Fig.12 shows fatty acid content in sediment of three groups to evaluate the advantages of Membrane Accelerator. A indicates C16/C18 fatty acids content. B stands for the total amount of fatty acids.

The fatty acids yields increase in sediment is relevantly moderate. The reason might be that membrane anchored enzymes facilitate exportation of large quantity of fatty acids so the amount of fatty acid remaining in cytoplasm is limited. It is notable that C19 fatty acids only exist in cytoplasm because large molecular weight of C19 fatty acid prevents it from exportation and finally they are trapped in the cell. C19 fatty acids yield in Membrane Accelerator Group is even less than Group with diffusing cytoplasmic enzymes. We suppose it is caused by the high efficiency of TesA which leads to quick release of free fatty acid.

Future Direction

Fig.13 Cyanobacteria under light microscope

We haven't optimized experiment conditions with respect to strains, growth media, temperature etc., but the result has proved that Membrane Accelerator could accelerate biosynthetic pathway in E.coli marvelously. Moreover, changing the proportion of different enzymes in each enzyme assembly on membrane would promisingly enhance biosynthesis rate even more. In the near future, we expected to optimize those conditions to further improve the efficiency of Membrane Accelerator.

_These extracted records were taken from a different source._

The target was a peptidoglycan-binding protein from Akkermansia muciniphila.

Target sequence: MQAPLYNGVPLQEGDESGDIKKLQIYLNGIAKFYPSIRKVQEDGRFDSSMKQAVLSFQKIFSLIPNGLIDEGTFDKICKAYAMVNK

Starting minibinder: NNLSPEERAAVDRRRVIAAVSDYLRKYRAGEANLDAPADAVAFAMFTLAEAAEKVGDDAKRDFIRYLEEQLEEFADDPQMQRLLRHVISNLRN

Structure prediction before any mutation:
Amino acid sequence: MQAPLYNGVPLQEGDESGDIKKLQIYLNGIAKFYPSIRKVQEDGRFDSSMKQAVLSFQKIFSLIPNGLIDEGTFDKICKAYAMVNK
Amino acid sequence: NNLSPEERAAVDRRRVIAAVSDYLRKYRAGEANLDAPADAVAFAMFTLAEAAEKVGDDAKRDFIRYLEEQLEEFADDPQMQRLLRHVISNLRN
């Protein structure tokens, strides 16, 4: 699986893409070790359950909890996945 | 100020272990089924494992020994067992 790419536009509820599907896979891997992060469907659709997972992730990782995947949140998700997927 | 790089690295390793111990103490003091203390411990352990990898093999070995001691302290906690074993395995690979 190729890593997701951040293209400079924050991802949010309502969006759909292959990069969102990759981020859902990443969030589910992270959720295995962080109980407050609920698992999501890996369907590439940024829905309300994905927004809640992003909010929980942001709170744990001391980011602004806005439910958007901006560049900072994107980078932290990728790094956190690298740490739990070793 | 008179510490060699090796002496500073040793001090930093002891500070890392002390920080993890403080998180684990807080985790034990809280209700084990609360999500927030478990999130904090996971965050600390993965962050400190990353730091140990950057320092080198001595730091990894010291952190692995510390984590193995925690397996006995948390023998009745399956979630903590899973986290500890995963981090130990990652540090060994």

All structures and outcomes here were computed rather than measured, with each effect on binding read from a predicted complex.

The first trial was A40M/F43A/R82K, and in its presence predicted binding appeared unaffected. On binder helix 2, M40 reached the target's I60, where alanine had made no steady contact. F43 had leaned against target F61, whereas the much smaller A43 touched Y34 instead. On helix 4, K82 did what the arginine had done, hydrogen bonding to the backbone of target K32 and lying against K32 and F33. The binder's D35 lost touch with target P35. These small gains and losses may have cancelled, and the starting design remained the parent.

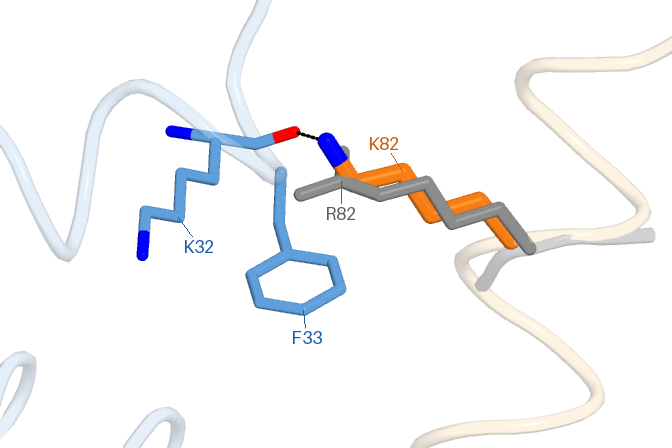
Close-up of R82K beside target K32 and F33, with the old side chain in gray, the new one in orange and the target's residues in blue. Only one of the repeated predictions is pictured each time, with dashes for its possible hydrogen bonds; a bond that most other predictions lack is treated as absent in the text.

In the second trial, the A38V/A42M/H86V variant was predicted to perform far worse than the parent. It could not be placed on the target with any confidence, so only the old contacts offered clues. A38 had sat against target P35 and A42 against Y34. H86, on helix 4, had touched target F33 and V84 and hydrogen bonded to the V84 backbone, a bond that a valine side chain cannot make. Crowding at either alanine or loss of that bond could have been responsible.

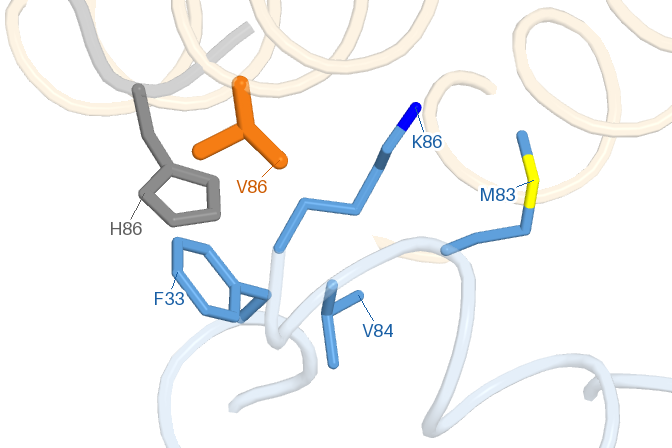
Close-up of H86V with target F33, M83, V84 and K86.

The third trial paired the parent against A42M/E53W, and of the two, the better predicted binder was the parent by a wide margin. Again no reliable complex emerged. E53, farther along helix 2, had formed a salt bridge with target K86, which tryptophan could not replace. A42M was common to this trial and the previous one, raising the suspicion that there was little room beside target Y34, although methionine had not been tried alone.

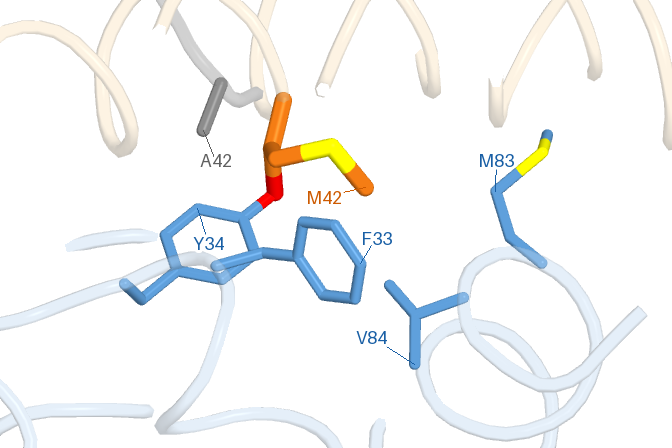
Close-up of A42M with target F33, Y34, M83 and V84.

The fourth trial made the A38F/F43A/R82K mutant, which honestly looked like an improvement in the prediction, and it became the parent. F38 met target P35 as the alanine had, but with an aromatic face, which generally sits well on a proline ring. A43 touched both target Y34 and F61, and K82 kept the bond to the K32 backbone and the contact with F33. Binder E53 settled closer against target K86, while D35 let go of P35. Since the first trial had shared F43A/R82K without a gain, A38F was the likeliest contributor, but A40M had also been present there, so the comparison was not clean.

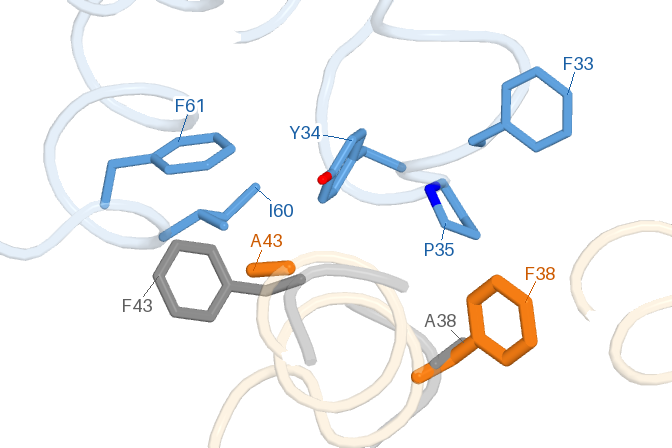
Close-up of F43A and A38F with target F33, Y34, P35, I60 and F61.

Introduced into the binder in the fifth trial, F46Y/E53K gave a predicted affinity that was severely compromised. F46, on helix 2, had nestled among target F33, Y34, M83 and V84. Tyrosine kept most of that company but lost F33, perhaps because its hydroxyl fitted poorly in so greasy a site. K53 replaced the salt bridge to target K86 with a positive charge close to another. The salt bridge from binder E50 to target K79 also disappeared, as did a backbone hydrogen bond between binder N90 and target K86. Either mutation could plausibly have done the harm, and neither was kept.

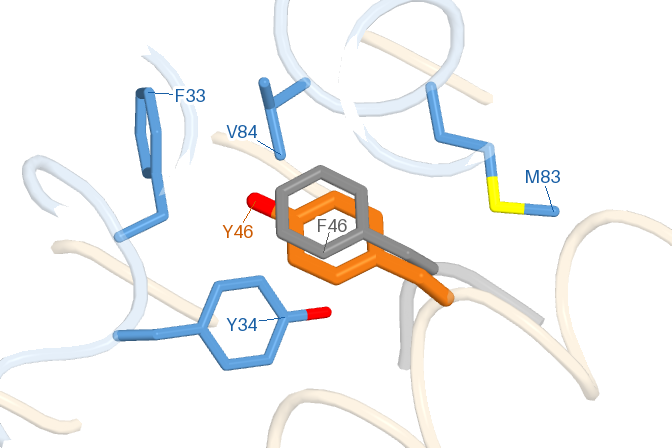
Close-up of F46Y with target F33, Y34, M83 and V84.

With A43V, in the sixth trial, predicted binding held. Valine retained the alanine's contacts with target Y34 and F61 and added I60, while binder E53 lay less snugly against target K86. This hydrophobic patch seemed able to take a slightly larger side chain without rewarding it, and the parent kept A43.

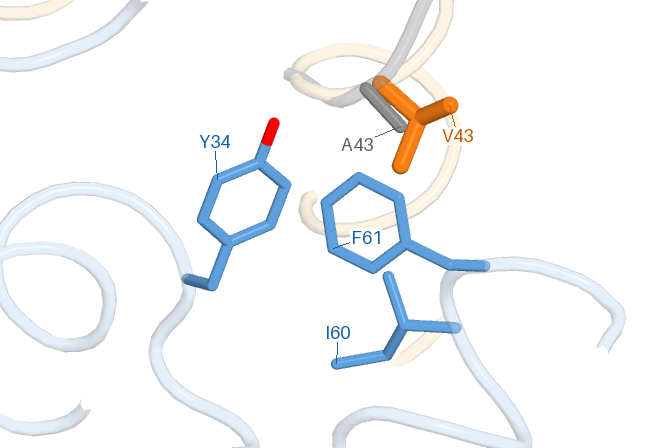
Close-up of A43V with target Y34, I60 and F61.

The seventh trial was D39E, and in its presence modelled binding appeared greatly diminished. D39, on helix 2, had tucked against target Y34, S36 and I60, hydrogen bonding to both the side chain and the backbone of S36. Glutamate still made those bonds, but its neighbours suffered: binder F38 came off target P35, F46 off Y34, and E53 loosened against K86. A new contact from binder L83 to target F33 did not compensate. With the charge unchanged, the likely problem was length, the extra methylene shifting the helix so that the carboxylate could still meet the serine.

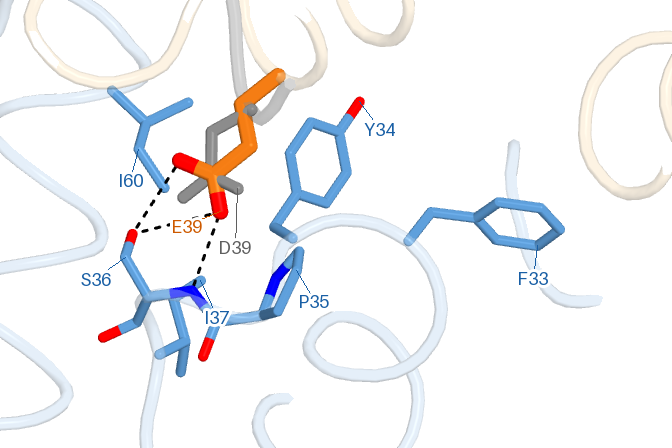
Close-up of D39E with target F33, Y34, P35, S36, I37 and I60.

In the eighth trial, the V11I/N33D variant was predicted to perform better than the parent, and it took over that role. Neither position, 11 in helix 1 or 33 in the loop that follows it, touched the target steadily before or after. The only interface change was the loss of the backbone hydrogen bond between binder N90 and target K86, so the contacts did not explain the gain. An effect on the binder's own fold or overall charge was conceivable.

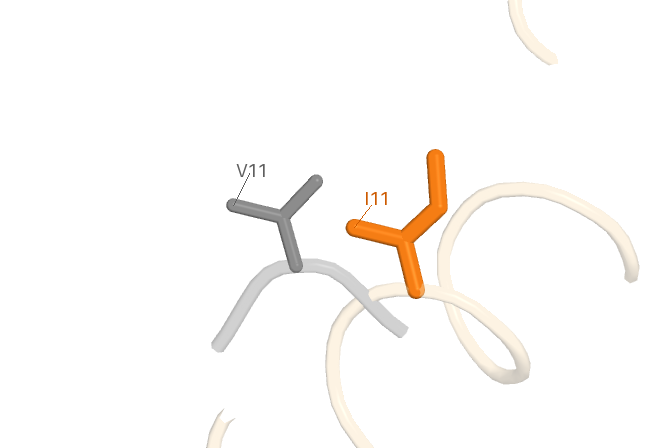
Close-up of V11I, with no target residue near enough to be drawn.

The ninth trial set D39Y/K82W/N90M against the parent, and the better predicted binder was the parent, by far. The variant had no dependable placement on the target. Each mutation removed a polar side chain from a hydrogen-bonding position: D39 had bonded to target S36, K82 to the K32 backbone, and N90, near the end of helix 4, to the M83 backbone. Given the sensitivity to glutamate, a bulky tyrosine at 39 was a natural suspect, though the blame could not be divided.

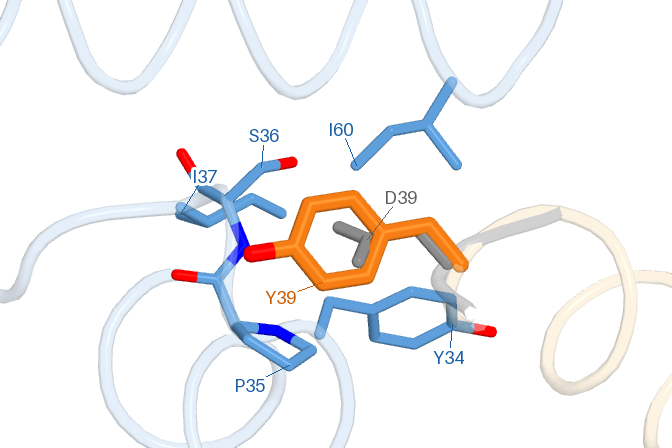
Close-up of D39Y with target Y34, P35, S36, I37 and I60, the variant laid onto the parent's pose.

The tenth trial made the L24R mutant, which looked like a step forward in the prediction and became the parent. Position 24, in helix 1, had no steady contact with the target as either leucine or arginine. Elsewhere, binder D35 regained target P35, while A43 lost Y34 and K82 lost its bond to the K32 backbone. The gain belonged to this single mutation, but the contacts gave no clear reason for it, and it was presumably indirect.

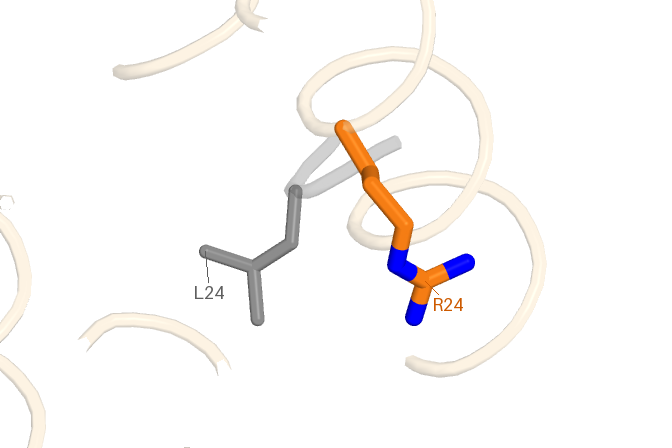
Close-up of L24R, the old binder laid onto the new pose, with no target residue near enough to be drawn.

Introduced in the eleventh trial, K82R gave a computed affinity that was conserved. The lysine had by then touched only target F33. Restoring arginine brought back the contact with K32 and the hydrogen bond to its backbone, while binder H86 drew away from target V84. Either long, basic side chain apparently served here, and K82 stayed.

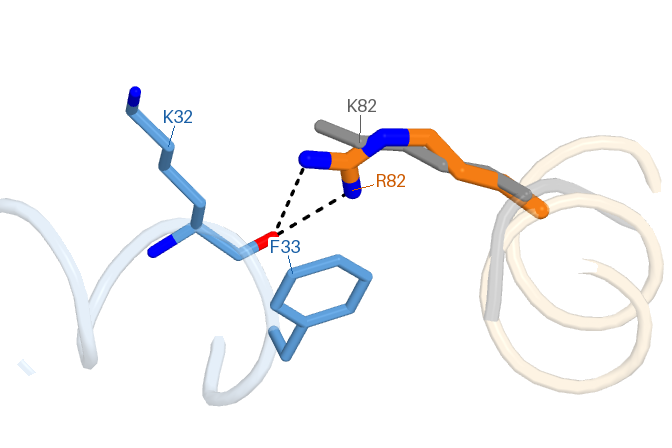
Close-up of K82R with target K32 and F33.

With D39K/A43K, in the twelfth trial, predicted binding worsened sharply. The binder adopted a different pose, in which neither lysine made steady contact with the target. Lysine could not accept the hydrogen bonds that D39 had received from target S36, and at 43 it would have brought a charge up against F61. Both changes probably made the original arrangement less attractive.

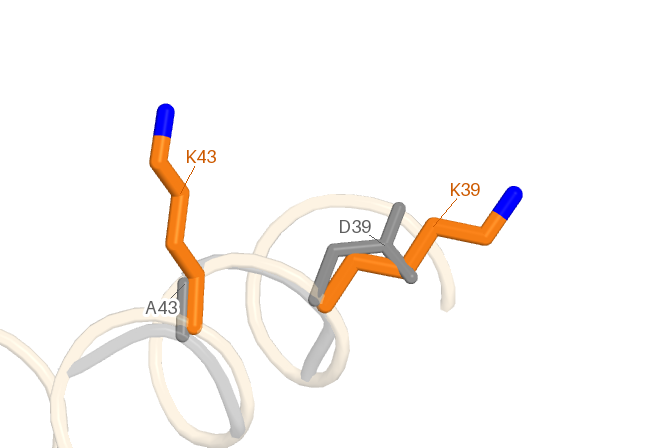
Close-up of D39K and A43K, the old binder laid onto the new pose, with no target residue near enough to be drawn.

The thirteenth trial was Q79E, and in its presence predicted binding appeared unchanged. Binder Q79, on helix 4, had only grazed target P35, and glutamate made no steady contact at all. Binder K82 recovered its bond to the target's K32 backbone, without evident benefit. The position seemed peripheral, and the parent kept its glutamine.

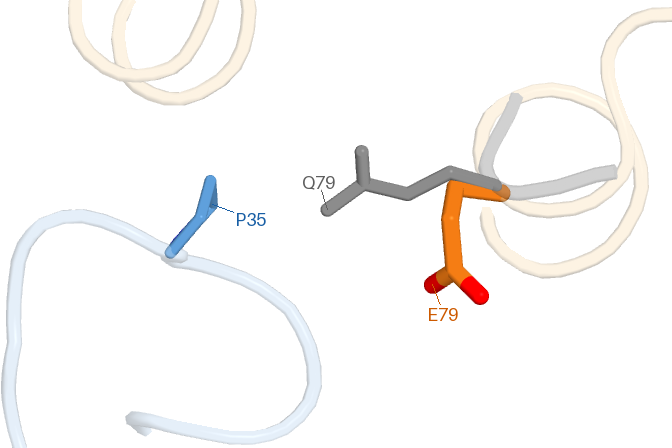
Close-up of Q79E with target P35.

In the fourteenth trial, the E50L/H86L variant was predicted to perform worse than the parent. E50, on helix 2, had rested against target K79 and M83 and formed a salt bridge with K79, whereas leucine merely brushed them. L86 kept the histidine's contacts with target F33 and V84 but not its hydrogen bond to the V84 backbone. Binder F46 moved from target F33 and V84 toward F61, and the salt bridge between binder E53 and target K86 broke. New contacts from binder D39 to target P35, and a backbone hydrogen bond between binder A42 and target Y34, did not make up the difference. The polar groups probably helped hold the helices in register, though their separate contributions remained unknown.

To produce economic biofuel which could be put into mass production, we wanted to transform alkane-producing Membrane Accelerator into Cyanobacteria. Cyanobacteria is an autotrophic species which could utilize carbon dioxide and light to produce varieties of organics. Someday we might engineered a new strain of Cyanobacteria carrying alkane-producing Membrane Accelerator, which could produce and export alkane effectively just by utilizing carbon dioxide and light. Thus the energy crisis would no longer be a problem.

Reference

1.Schirmer, A., M. A. Rude, et al. (2010). "Microbial biosynthesis of alkanes." Science 329(5991): 559-562

2.Yu, X., T. Liu, et al. (2011). "In vitro reconstitution and steady-state analysis of the fatty acid synthase from Escherichia coli." Proceedings of the National Academy of Sciences 108(46): 18643-18648.